既然目的已经达成,交易内容以及后续工作交接对他来说根本不重要,但是为了伪装和掩盖,必要程序依然不能缺少。
重新回到谈判桌上,气氛就和谐融洽许多。
虽不至于言笑晏晏,但至少都没有刚刚那股硝烟火气。
对于这场交易,看似双方拉锯,实则关尚玉对其把握不说百分之百,但十之**。
长期交易线被切断,也不能说切断,老伙伴所能交易数额骤然减小,势必会让这群狼子野心的亡命之徒寻找其他交易路线。

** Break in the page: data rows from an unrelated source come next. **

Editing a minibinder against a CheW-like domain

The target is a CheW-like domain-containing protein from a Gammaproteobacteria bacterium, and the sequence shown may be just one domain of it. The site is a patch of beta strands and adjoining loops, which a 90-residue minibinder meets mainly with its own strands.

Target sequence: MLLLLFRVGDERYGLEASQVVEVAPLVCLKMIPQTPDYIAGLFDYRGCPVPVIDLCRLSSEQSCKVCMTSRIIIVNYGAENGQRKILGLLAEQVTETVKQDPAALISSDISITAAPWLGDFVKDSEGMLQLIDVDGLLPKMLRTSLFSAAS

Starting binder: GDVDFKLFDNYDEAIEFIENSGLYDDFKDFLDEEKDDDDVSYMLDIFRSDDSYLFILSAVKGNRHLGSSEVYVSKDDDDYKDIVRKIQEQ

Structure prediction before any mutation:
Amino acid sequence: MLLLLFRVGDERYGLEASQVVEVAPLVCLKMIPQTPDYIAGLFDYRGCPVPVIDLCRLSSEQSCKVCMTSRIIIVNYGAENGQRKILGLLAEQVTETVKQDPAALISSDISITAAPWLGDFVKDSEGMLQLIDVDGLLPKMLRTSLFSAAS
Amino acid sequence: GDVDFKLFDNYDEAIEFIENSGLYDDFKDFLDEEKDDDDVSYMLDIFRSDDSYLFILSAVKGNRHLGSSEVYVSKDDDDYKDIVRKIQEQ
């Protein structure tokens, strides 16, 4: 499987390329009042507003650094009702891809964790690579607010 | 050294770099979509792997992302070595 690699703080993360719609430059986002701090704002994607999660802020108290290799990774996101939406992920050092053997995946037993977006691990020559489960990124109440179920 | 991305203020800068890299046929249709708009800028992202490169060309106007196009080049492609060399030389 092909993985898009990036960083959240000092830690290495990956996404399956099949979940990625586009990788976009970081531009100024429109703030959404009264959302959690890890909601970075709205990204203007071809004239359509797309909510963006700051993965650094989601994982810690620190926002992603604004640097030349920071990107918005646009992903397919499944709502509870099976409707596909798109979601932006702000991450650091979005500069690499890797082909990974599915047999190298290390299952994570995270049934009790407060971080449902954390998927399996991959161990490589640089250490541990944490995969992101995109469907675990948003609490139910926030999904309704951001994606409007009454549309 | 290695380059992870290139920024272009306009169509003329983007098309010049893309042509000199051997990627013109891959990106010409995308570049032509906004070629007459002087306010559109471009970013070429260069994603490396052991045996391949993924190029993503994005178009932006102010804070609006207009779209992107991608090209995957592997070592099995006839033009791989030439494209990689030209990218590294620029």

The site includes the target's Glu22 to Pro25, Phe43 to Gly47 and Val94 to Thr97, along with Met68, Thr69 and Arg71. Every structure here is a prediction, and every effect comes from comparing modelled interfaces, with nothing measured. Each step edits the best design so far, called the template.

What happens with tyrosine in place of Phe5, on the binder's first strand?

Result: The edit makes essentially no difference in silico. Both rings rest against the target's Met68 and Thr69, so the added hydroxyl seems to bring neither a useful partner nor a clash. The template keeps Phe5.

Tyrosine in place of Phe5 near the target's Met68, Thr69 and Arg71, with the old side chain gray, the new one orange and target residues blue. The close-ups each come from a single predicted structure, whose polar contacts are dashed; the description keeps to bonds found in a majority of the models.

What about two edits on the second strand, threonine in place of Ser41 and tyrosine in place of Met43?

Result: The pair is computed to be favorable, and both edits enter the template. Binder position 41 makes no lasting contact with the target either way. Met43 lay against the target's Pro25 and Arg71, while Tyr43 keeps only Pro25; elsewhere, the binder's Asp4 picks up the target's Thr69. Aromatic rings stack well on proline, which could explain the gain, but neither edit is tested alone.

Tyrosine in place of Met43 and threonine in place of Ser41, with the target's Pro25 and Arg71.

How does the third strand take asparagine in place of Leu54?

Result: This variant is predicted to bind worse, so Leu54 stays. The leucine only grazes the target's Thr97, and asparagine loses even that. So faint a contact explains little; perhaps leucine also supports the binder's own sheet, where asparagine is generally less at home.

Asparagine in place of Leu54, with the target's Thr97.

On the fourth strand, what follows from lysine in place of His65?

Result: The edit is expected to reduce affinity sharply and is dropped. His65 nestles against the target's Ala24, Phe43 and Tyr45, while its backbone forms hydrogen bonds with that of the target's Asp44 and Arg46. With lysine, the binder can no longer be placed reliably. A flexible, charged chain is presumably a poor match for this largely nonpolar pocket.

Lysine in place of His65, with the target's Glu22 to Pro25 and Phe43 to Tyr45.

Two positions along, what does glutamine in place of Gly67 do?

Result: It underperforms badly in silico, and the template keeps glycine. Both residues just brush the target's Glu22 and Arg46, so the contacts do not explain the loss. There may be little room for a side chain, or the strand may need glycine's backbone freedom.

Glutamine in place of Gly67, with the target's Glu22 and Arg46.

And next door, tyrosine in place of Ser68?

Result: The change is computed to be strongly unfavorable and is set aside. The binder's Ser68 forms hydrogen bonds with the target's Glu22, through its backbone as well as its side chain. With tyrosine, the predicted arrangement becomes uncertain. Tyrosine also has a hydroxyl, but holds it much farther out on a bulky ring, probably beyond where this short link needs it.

而梅珩当时专门让关尚玉从前线回城,力保能源矿石这条路,实际要抓的就是这条线。
关尚玉其实不是很明白梅珩这步棋,在他看来,这群乌合之众根本用不着这么复杂的手段,直接火力直攻,对面就算有军火又怎样,还能拼得过一整个帝国?
但命令之下,不得不从。
谈判桌上,关尚玉扮演一个合格精明的商人,适时加上点赌徒色彩,为光头那方开出的口头支票但广大前程而心动。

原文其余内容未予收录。